Task requirements |
Search the data for the word "minibinder". Reproduce every line where it is found.

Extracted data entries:

********************

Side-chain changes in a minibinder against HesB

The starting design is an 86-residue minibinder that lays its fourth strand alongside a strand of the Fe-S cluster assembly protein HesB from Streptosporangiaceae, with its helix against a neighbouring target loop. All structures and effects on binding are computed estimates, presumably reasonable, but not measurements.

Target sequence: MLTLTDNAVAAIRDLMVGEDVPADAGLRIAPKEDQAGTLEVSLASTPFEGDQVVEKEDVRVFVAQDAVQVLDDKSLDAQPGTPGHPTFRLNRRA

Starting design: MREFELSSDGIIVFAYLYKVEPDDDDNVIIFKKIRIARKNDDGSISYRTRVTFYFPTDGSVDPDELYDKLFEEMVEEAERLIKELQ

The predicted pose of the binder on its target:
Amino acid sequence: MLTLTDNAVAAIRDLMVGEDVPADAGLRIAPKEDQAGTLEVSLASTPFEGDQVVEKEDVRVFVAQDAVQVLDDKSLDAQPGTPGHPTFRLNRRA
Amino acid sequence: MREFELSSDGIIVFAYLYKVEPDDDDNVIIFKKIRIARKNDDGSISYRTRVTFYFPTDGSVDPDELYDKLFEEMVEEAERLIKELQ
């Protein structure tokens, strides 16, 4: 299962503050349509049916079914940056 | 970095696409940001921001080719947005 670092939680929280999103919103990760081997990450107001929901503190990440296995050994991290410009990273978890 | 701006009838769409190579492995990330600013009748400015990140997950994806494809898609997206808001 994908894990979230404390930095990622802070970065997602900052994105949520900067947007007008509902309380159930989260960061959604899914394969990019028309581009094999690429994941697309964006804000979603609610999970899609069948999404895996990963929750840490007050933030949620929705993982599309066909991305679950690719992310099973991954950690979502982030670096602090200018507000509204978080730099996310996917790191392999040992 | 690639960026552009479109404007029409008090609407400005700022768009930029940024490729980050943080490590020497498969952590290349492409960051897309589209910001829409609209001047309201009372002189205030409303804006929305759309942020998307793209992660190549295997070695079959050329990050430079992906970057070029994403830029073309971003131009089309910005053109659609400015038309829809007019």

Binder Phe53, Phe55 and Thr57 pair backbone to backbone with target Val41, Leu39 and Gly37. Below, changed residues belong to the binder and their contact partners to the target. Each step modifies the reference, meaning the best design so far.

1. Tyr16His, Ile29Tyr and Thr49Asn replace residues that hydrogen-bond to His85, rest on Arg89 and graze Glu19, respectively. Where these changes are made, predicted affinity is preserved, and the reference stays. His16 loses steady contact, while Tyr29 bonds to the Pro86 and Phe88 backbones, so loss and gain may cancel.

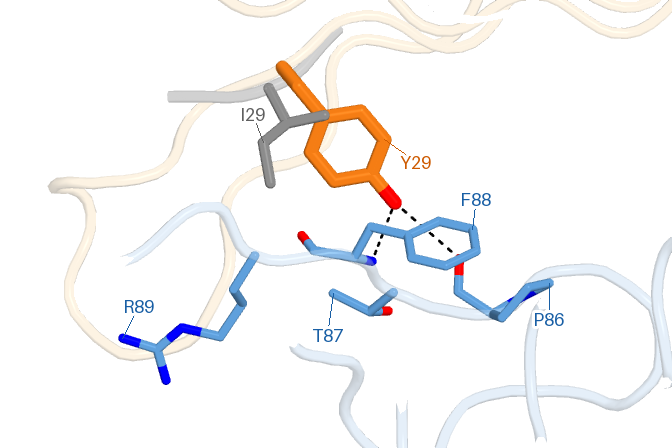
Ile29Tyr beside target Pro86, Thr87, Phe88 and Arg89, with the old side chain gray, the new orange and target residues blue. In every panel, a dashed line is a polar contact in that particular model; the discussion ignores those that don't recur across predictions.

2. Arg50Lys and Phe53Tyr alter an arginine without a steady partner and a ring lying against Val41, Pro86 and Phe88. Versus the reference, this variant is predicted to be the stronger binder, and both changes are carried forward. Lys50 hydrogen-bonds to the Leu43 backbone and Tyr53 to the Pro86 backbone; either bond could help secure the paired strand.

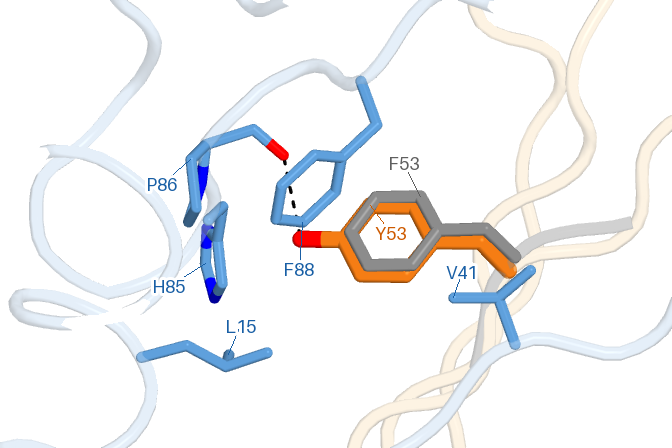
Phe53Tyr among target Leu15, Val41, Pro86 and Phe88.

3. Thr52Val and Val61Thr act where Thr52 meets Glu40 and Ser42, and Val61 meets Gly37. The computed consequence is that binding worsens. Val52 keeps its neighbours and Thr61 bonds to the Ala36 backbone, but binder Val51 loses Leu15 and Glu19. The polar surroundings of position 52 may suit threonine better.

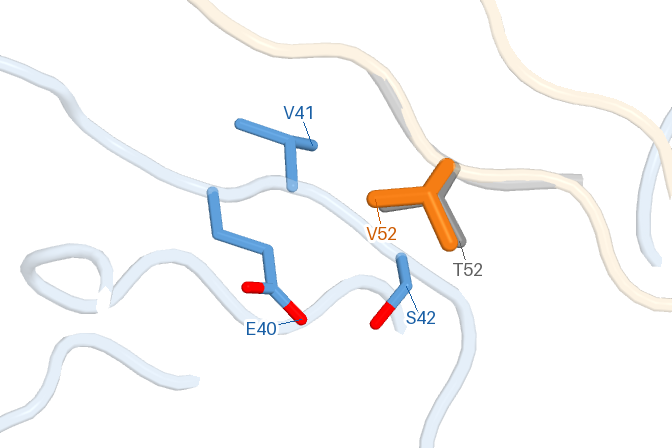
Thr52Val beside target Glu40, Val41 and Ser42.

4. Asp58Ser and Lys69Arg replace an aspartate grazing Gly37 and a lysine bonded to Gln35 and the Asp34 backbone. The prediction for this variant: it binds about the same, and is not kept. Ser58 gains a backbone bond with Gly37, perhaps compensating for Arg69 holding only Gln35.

********************

Exercise output |
Side-chain changes in a minibinder against HesB
The starting design is an 86-residue minibinder that lays its fourth strand alongside a strand of the Fe-S cluster assembly protein HesB from Streptosporangiaceae, with its helix against a neighbouring target loop. All structures and effects on binding are computed estimates, presumably reasonable, but not measurements.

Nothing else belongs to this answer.